Among the top strategies on the 6,600-unit retailer’s list going forward is to tap on the rising opportunity to attract and retain “trade-down” lower-middle income shoppers to its stores, which are present in 44 states.
“Where our opportunity here is through broadening the appeal for this customer,” said Jim Kelly, president and coo. “She is coming to our store but not shopping the whole store. She tends to be very selective. By broadening the appeal, it means expanding her shopping today while in the store and perhaps increasing her frequency of her trips.”
Through research, Family Dollar found that over the past year, it has seen more business stemming from its newer, trade-down customer base.
In the 52 weeks ended June 2008, most of the retailer’s new sales growth came from its core customer — typically a female head-of-the household who is “poor and just getting by” and earns an annual income of less than $30,000 from her blue-collar job.
But in the following 52-week period, through June 2009, “we saw a little more balance,” Kelly said. “Still most of our incremental sales were coming from our core, but some was coming from the trade-down customer,” who he described as earning a $70,000 or slightly less annual income and having an established family with school-aged children. She “prefers national brands and looks for sales. She, too, has been impacted by economy.” And she has an increasingly “astute and more aggressive” eye for value.
Kelly added that Family Dollar’s trade down customer has historically accounted for a third of sales. But the recent data shows that in the past year these shoppers represent slightly more than a third of the sales.

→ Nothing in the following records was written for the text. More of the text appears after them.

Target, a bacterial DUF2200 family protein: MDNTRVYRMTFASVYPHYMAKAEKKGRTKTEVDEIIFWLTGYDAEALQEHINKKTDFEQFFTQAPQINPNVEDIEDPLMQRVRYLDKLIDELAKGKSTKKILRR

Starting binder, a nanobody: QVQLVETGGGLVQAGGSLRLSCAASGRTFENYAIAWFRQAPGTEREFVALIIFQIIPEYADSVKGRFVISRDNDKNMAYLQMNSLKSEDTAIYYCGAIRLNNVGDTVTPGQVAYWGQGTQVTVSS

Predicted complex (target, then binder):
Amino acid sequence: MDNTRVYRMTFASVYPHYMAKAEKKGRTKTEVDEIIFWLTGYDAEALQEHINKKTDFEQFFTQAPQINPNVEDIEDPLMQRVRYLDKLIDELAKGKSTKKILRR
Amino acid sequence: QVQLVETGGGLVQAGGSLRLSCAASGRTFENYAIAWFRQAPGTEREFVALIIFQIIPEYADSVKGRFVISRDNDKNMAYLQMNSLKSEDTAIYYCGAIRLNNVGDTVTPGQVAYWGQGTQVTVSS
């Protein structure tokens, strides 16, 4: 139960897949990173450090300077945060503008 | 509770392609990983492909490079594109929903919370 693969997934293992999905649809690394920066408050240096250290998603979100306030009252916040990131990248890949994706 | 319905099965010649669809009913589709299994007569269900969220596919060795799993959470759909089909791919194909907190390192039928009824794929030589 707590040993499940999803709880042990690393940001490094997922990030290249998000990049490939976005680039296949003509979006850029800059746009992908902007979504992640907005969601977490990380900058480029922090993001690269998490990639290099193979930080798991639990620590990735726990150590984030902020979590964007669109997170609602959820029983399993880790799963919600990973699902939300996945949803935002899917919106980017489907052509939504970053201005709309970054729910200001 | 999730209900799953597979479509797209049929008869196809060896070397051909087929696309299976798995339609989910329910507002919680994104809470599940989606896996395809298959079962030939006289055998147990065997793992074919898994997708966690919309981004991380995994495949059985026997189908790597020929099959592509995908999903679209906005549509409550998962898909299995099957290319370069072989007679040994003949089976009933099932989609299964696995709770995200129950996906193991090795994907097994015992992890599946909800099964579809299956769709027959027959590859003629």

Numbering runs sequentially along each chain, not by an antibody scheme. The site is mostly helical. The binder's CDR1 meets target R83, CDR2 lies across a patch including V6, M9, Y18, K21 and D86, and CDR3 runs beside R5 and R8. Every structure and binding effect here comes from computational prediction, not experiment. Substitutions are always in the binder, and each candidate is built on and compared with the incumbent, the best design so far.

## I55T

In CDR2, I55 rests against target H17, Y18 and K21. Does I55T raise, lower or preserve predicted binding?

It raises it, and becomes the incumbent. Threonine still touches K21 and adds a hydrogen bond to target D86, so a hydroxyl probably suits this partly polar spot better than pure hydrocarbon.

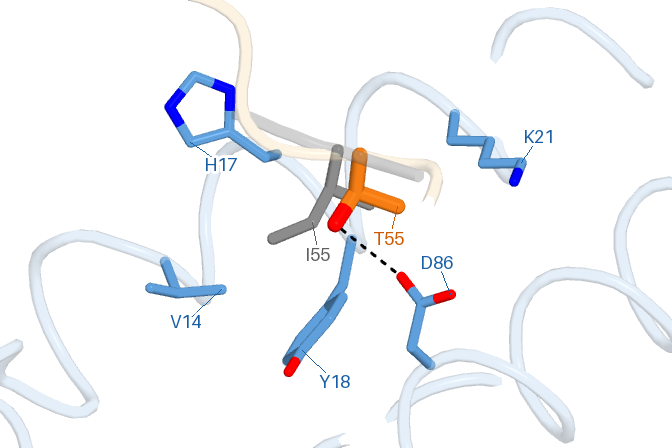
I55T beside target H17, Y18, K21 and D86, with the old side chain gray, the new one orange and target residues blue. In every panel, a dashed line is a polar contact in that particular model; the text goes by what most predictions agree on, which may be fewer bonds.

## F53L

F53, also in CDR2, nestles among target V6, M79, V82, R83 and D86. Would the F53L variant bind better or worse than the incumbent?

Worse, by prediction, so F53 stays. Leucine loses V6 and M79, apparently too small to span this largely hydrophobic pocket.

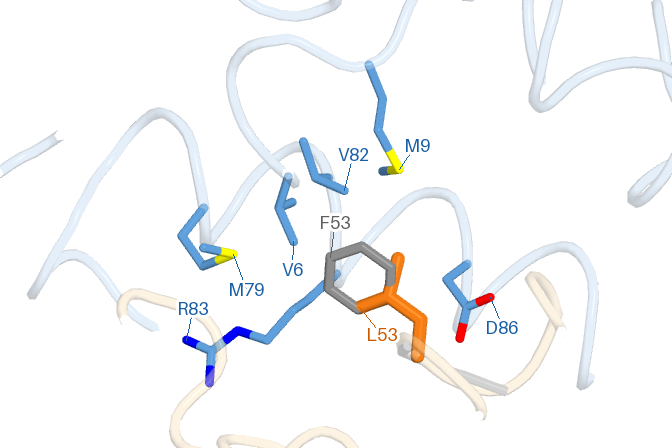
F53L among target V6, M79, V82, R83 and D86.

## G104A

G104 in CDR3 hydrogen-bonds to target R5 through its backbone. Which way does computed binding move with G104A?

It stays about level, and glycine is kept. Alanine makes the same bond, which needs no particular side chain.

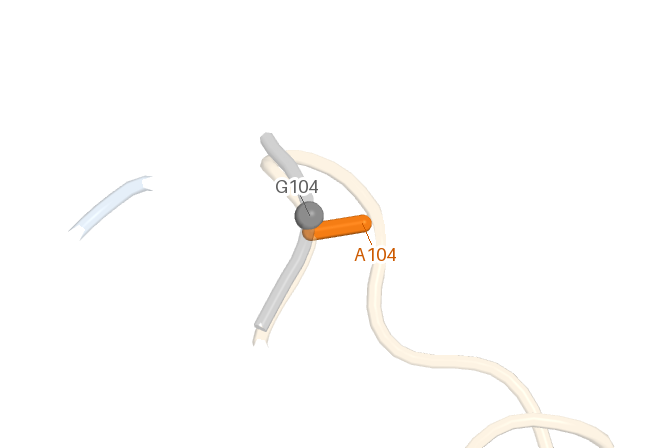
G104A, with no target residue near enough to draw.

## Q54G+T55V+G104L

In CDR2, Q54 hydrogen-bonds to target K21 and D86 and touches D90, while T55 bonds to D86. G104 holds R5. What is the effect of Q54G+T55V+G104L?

“It’s not dramatic, but it is an indicator that as economy continues on its depressed stage, there remains an opportunity for trade-down customer,” he explained.
As the trade-down customer more often makes Family Dollar a preferred shopping destination, the retailer is actively figuring out ways to layer in discretionary purchases with non-discretionary types to increase basket size, said Dorlisa Flur, evp, chief merchandising officer.
“We have increased our breadth and depth of knowledge over time to better position our stores and assortments to serve her,” she said.
Family Dollar divvies its business into six broad business groups – “and not all of them have same appeal across all shoppers,” Flur explained.
At one extreme are household goods, such as laundry detergent, cleaners and paper goods. “We have built credibility with national brands here,” she said, “and we will continue to use these as foundation to draw a broad set of shoppers.”
At the other end of those six businesses is apparel, which for Family Dollar tends to attract mostly lower-income ethnic shoppers. “Our apparel team has a repositioning effort that we’ll start to see in spring. They are working on the styling to appeal to a more mainstream shopper.”
The food category, she said, straddles both sides with established credibility in candy and snacks but not across the board. To improve, Family Dollar is making enhancements that will soon be evident at the store level, Flur said.
Family Dollar’s research finds that every customer basket contains at least one food item, so the retailer is building on that. “How do we get other things to get into those baskets? Discretionary tend to drive larger basket and less frequent. And so the real opportunity is to try to create a more systematic pairing of these,” she said.
To address the issue, Family Dollar, she said, is trying to create a more systematic pairing of nondiscretionary and discretionary items. The company was pleased with the results from a “Baby Solutions” display that merchandises baby consumables with other baby-related products.
Also on Family Dollars long-term agenda is the growth of its global sourcing initiative. The retailer earlier this year brought in a new team and began building a new infrastructure with an import center and new technological capabilities.
While Family Dollar has historically tended to work primarily through agents and importers and kept its focus on Asia, the new global sourcing team is “outlining a road map that over the coming years will take us to much more of a direct sourcing model and help us diversify our mix,” she said. “We want to find low-cost, more interesting merchandise and address lead times.”